When the two Nazi vehicles had driven out of the courtyard, and the wailing and weeping in the barn had settled into an undercurrent of miserable murmurs and sobs, Paolo’s mind cleared enough for him to realize that something had to be done with Antonina’s body. They couldn’t leave it in the stable to be swarmed by flies and gnawed by rodents. After thinking about it for a few minutes, he sent young Gaetano to a nearby estate to ask for help. It was a decision he made with reluctance, because the workers there—on the six-hundred-hectare hazelnut and semolina plantation owned by another noble family, the DellaMonicas—would be as tired as he was after a day of labor, and soon to sit down to their evening meal. But there was a thousand-kilogram dead horse in the barn and less than two hours left of daylight, and for centuries there had been an understanding among the workers of various estates that there were times when one group or the other would need assistance with a difficult job, repayment guaranteed.

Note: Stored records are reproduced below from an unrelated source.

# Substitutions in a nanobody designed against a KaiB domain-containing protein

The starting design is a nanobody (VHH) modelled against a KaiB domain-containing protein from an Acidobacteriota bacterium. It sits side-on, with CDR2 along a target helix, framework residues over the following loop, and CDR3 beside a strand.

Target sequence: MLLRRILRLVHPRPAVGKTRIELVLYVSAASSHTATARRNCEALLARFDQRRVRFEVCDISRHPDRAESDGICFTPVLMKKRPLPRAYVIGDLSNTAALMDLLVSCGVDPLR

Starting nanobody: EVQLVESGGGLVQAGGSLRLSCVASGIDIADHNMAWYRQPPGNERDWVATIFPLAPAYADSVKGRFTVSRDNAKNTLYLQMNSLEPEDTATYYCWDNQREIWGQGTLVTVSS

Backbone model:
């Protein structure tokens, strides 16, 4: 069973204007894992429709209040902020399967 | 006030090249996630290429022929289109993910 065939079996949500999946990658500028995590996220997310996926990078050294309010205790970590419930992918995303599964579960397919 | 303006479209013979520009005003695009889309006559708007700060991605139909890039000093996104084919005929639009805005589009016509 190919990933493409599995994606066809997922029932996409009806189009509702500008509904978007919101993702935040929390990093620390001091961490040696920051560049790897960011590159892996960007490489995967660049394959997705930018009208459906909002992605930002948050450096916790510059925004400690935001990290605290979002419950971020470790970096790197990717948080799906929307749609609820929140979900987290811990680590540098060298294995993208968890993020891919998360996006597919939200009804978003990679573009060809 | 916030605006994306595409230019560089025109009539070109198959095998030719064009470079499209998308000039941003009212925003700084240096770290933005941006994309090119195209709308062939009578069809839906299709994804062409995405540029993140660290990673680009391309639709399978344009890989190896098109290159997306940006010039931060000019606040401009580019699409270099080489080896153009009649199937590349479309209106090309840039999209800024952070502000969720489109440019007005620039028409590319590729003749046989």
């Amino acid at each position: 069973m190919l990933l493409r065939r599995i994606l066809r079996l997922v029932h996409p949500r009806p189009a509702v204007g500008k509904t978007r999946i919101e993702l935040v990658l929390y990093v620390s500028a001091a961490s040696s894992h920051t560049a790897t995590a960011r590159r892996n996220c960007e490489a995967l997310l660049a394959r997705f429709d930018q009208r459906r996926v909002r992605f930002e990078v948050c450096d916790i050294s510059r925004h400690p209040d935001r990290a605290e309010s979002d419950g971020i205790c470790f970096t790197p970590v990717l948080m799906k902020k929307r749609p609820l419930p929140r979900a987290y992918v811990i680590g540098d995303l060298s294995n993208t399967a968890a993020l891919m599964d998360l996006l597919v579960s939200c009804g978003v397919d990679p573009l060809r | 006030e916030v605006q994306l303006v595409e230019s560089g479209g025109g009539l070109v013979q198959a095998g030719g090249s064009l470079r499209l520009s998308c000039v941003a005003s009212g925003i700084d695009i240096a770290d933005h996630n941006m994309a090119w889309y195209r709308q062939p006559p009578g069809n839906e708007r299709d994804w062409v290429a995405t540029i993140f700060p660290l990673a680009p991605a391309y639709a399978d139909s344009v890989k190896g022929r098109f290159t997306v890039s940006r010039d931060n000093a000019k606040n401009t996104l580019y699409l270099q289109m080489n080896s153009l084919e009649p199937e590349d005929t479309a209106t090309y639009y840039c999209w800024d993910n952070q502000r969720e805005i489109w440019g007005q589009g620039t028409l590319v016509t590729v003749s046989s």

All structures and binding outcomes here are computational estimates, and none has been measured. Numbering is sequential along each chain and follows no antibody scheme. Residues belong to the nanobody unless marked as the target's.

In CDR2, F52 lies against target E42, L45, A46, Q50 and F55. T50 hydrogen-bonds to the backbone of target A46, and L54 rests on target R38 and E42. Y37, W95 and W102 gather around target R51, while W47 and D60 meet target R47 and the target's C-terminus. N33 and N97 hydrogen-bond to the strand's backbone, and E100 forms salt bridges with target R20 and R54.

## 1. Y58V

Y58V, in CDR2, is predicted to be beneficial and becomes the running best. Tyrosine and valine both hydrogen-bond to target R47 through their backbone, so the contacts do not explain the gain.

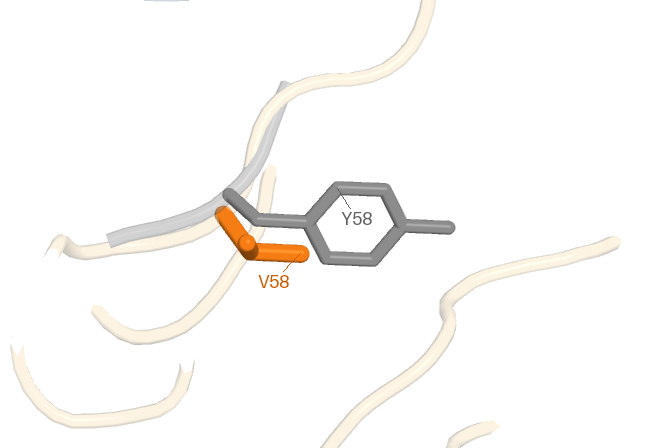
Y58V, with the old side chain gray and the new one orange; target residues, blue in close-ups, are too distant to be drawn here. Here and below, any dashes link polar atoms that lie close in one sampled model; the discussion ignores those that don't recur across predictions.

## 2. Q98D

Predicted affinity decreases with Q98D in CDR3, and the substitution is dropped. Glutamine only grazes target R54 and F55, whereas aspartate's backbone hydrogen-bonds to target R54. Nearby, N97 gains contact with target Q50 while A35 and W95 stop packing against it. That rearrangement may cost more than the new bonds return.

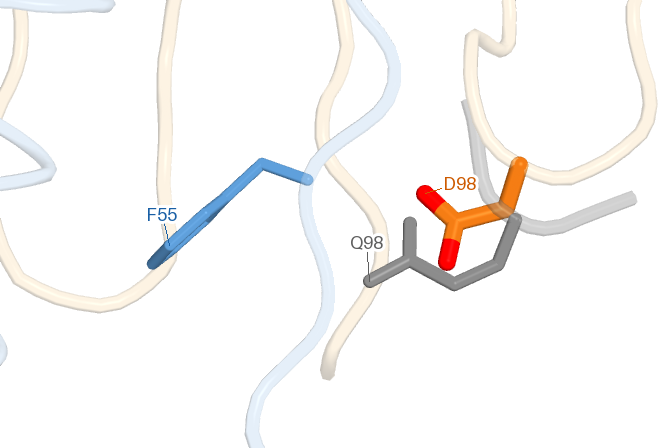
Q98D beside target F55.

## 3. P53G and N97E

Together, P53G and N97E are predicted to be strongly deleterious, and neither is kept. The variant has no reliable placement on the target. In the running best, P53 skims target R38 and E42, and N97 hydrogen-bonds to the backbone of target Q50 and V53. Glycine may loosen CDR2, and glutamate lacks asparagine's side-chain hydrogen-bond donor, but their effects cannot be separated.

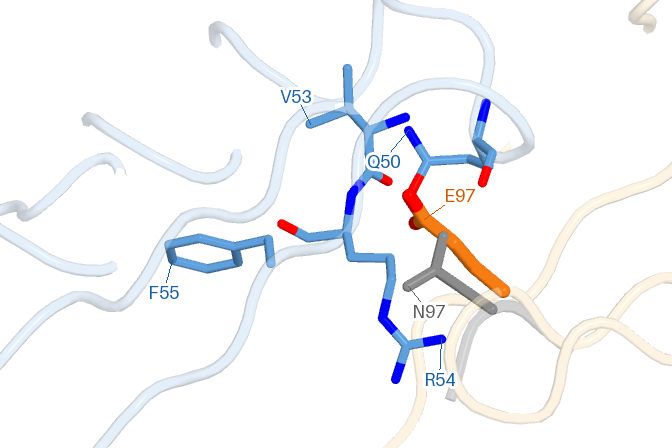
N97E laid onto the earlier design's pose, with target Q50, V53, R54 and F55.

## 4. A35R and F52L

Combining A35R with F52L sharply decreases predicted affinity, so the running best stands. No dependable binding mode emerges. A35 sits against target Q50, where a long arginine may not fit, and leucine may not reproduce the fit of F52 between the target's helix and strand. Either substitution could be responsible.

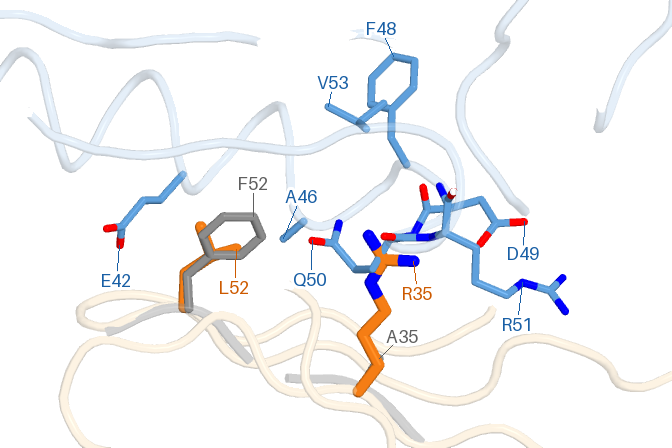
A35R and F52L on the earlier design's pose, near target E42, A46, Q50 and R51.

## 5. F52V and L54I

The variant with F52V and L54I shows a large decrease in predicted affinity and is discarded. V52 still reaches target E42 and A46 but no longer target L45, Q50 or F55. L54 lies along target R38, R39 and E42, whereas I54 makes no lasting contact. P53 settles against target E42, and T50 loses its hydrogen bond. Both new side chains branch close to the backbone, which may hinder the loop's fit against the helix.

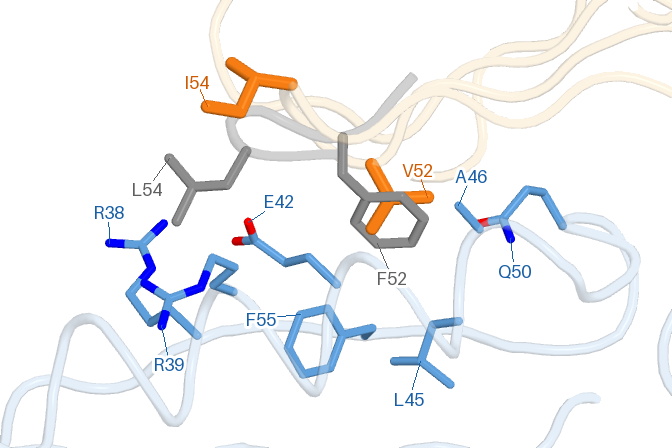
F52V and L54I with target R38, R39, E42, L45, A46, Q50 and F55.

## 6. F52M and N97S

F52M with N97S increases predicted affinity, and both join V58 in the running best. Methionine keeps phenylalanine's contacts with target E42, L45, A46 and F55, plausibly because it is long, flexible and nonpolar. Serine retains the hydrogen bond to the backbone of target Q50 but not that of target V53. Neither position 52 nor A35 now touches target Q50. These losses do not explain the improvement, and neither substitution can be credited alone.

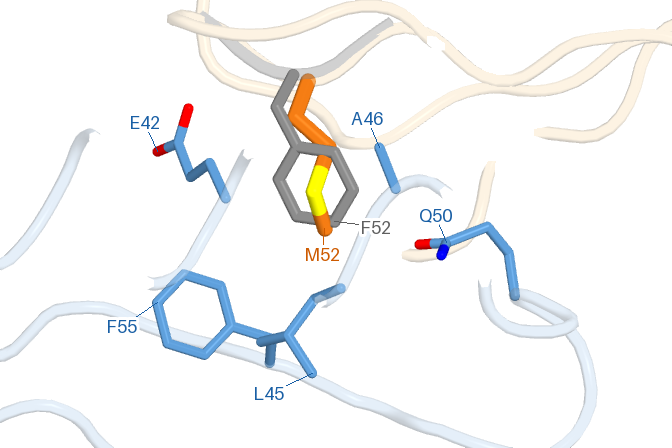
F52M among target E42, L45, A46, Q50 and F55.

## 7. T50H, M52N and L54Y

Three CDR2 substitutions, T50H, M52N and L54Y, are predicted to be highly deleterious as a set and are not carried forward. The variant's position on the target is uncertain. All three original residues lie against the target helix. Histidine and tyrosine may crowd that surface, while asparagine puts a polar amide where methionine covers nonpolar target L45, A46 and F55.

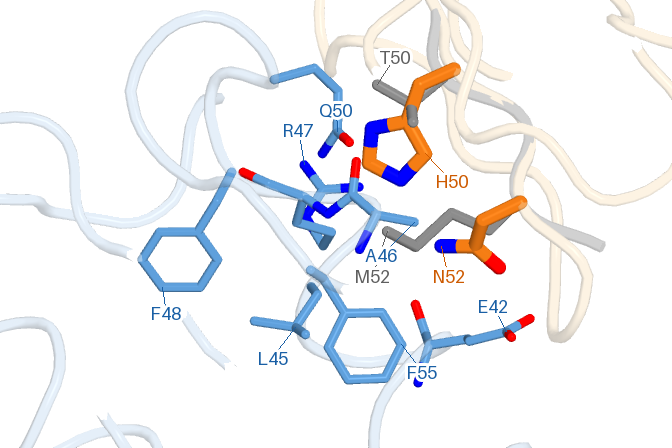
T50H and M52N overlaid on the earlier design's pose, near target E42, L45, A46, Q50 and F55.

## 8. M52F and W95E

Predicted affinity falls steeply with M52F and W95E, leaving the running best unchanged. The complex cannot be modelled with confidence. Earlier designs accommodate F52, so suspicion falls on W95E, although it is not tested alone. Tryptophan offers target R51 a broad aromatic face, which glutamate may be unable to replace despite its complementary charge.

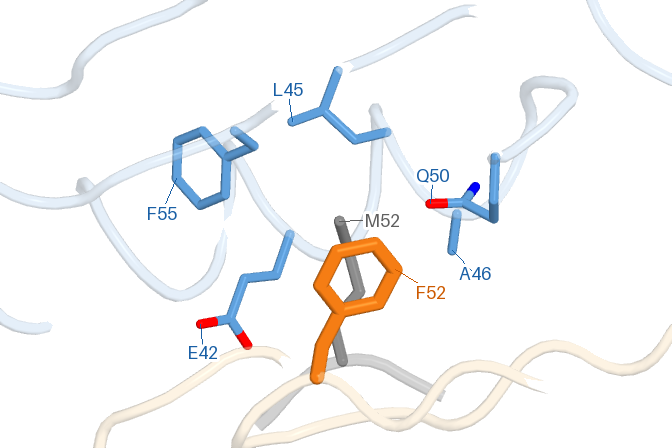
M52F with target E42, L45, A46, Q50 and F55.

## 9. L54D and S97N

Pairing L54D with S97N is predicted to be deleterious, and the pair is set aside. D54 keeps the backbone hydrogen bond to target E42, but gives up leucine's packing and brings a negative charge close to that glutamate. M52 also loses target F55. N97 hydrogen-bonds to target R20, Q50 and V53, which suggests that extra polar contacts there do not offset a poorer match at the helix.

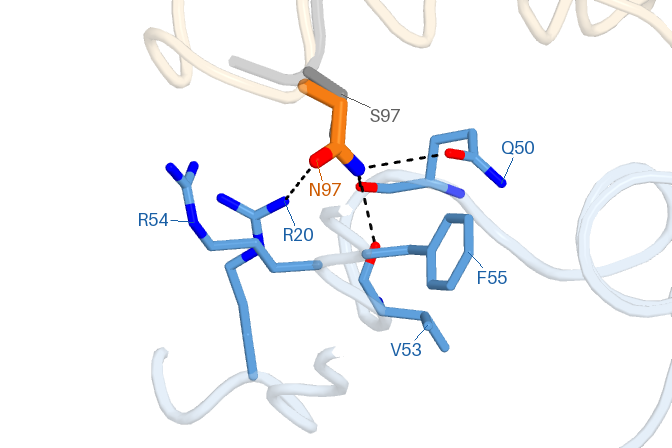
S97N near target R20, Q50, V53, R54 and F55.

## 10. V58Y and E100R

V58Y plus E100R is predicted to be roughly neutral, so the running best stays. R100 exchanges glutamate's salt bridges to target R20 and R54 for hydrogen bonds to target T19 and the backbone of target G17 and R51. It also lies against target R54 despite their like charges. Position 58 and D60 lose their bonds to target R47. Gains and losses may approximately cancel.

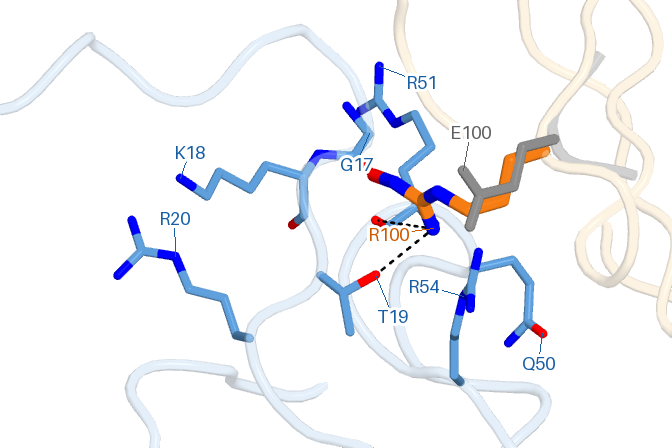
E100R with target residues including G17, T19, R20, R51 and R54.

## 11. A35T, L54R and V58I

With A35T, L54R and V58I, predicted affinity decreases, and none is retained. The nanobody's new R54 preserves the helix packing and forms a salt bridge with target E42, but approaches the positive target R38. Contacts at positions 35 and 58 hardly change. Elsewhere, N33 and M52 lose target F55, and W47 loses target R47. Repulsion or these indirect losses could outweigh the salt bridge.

Within half an hour, Gaetano returned with six of the ablest workers from the DellaMonica property—four men too old for military service, and two strong young women. While he waited, Paolo had tied the sturdiest canvas tarpaulin he could find to the back of the wagon and fed Ottavio a handful of hay. Enrico had returned from the manor house, and Paolo tried to gently peel him away from where he sat: in the stable with Antonina’s bloody neck across his lap.

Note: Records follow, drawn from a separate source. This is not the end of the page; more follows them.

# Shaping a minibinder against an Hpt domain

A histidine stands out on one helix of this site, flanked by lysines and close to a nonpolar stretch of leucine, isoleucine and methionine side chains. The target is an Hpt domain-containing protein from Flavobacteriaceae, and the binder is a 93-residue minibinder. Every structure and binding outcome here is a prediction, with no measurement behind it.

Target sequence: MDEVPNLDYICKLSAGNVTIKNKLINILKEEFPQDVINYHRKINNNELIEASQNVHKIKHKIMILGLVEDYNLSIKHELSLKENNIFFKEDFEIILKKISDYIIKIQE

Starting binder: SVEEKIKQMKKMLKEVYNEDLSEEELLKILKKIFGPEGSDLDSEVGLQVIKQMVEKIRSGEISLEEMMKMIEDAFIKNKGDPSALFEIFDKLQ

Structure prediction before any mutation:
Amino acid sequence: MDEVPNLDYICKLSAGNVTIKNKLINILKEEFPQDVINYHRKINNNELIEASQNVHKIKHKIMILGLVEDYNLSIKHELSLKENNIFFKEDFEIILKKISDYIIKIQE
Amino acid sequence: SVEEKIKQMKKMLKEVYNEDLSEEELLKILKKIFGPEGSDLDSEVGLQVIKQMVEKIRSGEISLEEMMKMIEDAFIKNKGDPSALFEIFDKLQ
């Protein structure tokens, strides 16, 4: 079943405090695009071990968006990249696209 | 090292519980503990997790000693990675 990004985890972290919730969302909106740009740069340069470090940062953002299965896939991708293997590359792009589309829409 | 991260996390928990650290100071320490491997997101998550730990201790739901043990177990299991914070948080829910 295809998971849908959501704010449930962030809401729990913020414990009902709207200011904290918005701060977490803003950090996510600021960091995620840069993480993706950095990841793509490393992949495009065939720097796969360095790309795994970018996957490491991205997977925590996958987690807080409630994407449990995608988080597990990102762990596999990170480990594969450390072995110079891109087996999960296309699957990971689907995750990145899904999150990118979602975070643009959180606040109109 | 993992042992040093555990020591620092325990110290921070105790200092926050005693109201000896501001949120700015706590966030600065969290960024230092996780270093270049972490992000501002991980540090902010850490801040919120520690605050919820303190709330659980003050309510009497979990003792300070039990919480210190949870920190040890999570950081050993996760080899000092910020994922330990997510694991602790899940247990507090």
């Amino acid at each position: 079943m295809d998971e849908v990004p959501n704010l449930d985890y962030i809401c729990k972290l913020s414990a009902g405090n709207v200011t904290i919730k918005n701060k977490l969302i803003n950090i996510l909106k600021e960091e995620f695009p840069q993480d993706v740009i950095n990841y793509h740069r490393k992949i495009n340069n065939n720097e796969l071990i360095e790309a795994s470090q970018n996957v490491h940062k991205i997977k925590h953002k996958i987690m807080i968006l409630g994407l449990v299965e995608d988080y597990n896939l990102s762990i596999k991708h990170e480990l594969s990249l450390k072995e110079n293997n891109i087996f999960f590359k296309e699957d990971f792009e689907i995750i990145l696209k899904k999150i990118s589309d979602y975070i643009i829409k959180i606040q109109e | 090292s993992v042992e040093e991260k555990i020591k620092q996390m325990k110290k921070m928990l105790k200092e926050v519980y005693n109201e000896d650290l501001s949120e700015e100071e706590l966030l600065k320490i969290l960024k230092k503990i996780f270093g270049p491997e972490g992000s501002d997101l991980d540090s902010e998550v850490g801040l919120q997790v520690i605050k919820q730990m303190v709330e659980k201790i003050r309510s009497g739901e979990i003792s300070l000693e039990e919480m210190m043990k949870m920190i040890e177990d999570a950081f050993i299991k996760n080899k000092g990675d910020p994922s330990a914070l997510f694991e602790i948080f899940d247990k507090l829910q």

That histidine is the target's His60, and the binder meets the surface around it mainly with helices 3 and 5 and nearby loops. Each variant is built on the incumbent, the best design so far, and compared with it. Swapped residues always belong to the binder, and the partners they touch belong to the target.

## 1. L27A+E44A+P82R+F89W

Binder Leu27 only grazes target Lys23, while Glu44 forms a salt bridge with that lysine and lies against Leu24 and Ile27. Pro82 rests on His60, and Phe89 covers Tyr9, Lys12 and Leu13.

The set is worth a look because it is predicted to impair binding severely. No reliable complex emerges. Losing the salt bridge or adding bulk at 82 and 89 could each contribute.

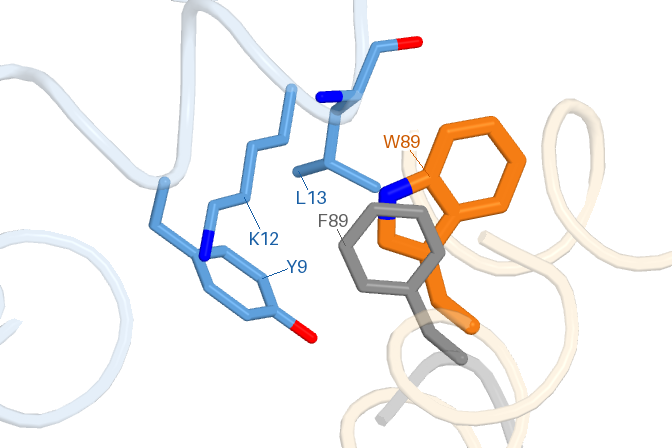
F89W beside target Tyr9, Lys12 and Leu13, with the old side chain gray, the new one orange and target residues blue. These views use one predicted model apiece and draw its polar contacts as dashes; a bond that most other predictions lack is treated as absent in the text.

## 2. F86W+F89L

Tugging, half lifting, using lengths of wood as levers, the six visitors and Paolo, Enrico, Gaetano, Marcellina, and Costanza were able to pull and push and slide Antonina’s corpse onto the canvas sheet. Paolo driving, the others walking alongside, they slowly dragged the dead animal out of the barn. There was no question of trying to bury or butcher her: it would have taken a day to dig and then refill a grave so large, and Enrico, already so upset, would have been pushed to the edge of sanity by seeing his beloved horse cut into pieces. The only reasonable option was to drag Antonina to the ravine along the flattest route they could find, and somehow slide her down into it. So they went along, Paolo guiding the horse, the heavily loaded tarpaulin scraping across the dirt, Enrico wailing, and the others marching somberly behind as if in a funeral procession for a human being.